Problem statement: Send back exactly the lines from the opening line of the records below through the one with "A model of the".

The input:
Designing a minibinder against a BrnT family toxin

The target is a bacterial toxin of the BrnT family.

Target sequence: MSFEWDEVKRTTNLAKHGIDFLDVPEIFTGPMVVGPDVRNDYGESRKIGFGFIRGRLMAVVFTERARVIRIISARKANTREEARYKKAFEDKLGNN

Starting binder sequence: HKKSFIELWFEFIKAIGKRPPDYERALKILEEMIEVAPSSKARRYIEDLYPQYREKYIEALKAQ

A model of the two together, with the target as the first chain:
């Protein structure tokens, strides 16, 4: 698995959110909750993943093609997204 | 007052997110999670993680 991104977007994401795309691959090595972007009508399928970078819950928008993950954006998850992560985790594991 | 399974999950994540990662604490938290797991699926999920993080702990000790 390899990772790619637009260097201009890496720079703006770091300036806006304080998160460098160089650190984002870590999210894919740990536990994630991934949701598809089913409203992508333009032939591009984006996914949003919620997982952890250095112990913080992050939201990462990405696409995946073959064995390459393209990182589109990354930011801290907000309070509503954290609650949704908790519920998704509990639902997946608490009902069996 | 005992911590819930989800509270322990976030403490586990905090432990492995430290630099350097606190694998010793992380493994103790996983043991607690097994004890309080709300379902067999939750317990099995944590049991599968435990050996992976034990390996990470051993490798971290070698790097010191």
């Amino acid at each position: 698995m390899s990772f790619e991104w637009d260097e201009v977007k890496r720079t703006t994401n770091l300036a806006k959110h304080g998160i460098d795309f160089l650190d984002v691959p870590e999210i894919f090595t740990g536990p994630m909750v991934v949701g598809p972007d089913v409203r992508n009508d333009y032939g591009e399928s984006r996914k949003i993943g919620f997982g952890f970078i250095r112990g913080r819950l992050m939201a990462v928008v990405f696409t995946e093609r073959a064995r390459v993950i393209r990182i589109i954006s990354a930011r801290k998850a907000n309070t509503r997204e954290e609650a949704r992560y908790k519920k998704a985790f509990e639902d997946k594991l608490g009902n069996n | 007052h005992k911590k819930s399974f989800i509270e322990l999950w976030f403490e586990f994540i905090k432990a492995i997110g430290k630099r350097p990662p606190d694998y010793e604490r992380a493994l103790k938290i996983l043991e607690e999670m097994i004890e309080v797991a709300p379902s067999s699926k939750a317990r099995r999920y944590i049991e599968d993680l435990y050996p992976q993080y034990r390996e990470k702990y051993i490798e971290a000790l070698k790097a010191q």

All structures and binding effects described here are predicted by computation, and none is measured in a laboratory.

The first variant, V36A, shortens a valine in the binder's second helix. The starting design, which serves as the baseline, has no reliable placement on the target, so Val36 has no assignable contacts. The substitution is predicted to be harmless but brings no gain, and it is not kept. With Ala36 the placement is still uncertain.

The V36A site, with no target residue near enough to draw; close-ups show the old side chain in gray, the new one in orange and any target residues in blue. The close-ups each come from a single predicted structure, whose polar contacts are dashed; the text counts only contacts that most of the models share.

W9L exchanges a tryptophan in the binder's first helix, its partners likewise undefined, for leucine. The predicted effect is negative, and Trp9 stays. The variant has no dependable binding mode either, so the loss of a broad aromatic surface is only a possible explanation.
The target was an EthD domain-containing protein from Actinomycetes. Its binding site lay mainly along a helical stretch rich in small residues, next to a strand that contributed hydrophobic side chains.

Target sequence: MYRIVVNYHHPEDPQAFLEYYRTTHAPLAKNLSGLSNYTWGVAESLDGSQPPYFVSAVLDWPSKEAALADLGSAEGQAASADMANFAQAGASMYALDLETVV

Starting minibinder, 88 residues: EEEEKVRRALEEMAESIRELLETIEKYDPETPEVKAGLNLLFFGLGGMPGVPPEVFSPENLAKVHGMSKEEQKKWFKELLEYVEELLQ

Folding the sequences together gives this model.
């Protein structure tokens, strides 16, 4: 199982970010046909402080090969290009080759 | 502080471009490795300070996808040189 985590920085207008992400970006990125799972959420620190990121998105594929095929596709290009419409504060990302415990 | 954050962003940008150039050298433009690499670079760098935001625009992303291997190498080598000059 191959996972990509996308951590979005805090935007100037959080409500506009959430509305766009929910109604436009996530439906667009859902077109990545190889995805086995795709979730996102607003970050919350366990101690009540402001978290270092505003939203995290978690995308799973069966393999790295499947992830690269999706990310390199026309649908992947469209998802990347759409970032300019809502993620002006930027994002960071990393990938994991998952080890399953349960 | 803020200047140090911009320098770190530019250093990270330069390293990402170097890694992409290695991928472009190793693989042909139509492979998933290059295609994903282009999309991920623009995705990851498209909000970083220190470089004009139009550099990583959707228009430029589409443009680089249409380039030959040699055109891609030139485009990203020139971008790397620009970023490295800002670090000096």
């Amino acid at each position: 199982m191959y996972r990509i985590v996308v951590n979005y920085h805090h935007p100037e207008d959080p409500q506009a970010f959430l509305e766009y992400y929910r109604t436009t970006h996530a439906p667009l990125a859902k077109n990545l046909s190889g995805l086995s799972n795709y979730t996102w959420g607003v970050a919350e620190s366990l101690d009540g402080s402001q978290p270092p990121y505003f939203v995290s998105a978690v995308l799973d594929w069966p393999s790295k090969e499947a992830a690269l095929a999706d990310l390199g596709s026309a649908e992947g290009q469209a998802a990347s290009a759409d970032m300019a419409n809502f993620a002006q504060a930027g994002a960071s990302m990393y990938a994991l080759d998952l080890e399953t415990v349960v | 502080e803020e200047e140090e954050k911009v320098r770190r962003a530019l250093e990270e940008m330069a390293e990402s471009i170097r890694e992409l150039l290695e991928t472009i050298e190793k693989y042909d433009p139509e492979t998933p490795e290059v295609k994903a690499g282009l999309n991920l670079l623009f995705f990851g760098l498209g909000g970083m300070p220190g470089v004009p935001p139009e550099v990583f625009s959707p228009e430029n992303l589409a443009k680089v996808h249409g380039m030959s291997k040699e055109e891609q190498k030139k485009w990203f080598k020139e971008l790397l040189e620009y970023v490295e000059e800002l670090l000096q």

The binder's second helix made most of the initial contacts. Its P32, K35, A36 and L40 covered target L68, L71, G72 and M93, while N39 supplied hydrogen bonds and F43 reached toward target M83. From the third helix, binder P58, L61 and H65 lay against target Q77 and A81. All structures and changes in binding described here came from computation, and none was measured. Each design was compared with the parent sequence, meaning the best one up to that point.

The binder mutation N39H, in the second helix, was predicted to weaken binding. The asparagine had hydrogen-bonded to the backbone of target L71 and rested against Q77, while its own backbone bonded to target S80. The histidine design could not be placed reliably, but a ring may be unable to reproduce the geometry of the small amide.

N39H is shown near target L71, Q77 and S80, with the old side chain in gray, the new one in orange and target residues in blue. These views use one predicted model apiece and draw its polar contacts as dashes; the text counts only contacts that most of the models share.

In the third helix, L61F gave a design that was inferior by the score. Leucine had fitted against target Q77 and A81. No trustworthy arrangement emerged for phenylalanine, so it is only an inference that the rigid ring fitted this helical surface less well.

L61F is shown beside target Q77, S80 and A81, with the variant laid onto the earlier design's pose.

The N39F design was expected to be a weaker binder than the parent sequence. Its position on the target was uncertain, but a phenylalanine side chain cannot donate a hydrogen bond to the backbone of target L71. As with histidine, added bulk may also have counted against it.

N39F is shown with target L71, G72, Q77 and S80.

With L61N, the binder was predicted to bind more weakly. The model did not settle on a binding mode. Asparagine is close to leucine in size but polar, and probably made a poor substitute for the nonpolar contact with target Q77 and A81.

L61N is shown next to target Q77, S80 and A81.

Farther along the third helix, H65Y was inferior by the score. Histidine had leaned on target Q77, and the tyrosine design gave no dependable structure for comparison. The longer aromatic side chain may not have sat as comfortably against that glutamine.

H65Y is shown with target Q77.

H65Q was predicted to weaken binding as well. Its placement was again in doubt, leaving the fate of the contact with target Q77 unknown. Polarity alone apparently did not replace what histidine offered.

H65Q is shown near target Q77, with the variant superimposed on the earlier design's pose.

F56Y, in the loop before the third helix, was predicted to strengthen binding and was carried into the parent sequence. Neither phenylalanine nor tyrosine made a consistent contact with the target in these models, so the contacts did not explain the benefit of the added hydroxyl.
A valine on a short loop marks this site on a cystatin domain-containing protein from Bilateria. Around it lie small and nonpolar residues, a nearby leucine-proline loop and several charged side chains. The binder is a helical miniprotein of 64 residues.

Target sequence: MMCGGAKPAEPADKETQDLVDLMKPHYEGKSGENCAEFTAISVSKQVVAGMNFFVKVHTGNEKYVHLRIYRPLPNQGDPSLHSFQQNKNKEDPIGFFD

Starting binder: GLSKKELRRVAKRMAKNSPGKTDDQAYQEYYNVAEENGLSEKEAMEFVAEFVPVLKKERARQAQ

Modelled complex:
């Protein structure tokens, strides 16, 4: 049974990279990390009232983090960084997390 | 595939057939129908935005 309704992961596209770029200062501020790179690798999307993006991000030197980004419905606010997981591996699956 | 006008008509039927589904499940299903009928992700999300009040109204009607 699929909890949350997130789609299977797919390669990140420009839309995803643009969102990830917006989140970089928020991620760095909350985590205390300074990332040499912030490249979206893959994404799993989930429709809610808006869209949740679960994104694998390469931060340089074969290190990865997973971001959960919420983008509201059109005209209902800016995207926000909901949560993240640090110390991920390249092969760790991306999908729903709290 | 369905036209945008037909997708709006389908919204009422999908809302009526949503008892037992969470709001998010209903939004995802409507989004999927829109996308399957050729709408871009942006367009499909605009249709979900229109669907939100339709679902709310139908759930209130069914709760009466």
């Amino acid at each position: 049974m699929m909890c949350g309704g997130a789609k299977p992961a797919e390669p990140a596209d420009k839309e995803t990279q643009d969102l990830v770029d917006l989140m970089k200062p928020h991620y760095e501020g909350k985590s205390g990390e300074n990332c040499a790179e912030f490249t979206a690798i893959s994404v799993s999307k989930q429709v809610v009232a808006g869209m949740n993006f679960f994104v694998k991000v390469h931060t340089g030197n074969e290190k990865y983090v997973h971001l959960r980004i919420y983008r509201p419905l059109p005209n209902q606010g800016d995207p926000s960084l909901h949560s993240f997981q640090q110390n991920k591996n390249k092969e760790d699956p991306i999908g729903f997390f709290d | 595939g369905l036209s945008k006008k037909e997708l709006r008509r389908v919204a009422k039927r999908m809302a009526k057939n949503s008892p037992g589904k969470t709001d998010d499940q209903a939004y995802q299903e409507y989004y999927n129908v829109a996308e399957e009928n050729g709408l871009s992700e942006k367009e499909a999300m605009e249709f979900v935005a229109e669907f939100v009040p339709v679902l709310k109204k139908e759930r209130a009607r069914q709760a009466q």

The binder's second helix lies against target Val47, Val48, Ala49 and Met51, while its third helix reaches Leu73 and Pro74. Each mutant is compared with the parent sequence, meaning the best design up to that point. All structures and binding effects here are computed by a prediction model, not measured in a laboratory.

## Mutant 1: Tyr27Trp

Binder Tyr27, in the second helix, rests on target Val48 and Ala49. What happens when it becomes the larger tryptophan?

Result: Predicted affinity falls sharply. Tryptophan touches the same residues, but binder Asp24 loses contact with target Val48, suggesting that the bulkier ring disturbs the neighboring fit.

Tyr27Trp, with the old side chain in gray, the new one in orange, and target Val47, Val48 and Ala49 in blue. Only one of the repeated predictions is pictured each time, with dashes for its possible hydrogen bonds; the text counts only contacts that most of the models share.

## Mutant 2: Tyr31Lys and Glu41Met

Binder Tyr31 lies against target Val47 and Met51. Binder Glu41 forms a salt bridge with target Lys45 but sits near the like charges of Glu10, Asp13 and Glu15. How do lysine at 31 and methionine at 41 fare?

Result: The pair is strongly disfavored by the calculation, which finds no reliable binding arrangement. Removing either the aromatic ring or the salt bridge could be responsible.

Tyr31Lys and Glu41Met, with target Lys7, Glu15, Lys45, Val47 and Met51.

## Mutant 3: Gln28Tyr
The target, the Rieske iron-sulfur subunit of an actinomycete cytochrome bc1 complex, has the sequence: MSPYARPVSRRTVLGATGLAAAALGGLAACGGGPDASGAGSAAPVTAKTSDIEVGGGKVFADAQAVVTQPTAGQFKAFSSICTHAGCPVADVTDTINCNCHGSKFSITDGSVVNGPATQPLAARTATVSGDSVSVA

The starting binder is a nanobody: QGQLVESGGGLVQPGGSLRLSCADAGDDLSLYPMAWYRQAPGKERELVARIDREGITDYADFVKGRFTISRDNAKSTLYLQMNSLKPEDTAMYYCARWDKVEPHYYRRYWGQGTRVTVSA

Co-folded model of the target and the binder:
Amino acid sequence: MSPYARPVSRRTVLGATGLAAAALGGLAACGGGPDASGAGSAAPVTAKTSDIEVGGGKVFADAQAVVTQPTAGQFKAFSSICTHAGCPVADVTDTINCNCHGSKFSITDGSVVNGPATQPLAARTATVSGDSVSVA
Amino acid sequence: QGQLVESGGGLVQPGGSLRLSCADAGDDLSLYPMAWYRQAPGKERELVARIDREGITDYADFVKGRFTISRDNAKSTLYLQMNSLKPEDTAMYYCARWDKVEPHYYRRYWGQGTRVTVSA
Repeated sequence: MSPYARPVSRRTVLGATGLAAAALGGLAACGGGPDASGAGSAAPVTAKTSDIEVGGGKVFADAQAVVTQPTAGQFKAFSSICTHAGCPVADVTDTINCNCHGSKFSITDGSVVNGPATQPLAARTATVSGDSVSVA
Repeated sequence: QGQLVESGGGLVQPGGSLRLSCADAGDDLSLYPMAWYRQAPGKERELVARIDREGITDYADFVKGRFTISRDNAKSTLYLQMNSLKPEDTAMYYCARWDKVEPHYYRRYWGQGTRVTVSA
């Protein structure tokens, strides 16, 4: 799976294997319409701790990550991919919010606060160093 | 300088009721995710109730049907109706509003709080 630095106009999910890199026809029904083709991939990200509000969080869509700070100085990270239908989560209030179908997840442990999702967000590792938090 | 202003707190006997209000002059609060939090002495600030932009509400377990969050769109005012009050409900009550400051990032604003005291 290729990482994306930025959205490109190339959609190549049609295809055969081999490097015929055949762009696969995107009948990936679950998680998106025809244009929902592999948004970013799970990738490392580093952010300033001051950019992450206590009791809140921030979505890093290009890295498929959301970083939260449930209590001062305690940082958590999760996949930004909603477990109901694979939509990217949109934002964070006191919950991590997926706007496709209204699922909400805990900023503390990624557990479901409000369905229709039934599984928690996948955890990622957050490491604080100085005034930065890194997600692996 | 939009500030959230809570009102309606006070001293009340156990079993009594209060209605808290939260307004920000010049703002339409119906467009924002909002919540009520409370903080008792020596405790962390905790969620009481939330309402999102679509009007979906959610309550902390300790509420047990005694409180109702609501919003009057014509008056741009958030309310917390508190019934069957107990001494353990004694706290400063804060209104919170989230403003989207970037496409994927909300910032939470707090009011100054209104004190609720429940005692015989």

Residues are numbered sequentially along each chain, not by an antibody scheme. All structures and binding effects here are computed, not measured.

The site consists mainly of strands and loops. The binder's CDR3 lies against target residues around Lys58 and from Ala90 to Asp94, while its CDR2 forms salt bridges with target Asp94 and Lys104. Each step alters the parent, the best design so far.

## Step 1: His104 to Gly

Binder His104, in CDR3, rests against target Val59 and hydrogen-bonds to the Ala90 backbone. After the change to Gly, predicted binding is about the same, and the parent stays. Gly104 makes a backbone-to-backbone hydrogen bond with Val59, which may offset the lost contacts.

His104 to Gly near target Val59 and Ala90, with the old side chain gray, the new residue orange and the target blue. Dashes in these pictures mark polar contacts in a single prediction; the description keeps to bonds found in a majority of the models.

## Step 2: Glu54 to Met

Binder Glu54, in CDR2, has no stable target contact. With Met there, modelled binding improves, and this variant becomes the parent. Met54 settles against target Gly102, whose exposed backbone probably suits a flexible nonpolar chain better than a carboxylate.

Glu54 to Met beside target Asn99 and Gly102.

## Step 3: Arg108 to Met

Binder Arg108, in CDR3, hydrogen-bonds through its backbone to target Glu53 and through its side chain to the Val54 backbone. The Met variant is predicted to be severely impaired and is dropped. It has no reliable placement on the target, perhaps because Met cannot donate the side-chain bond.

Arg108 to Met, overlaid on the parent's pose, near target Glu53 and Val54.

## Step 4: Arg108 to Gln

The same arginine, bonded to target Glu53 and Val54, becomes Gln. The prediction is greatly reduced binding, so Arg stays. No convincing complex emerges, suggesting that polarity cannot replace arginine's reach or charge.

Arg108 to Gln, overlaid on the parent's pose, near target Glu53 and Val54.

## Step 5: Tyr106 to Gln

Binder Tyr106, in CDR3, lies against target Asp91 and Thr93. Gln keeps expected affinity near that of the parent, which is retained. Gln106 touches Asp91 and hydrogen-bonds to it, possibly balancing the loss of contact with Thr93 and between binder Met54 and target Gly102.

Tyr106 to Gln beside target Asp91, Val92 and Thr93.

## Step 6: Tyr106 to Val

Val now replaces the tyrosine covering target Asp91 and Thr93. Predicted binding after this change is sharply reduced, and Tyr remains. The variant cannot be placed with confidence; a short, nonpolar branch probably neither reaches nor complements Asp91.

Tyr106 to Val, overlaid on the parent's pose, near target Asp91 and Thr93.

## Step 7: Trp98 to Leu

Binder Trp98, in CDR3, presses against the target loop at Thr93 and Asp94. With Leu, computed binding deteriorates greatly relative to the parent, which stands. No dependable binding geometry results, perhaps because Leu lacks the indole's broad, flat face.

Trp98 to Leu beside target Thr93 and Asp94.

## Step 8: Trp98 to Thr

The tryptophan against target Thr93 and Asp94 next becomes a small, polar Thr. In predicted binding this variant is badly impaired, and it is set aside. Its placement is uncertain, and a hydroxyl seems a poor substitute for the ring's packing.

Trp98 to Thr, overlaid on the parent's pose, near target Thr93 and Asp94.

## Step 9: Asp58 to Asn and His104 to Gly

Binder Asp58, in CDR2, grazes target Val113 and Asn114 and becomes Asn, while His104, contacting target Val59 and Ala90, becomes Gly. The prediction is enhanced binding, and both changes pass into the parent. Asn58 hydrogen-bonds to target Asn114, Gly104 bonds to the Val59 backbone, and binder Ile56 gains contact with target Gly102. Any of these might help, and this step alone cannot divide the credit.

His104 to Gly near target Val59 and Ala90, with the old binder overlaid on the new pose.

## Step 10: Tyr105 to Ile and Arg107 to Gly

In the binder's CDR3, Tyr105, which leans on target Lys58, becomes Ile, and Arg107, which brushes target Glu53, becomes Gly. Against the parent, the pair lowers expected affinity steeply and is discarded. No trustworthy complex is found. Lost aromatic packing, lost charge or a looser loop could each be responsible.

Problem solution:
Designing a minibinder against a BrnT family toxin

The target is a bacterial toxin of the BrnT family.

Target sequence: MSFEWDEVKRTTNLAKHGIDFLDVPEIFTGPMVVGPDVRNDYGESRKIGFGFIRGRLMAVVFTERARVIRIISARKANTREEARYKKAFEDKLGNN

Starting binder sequence: HKKSFIELWFEFIKAIGKRPPDYERALKILEEMIEVAPSSKARRYIEDLYPQYREKYIEALKAQ

A model of the two together, with the target as the first chain:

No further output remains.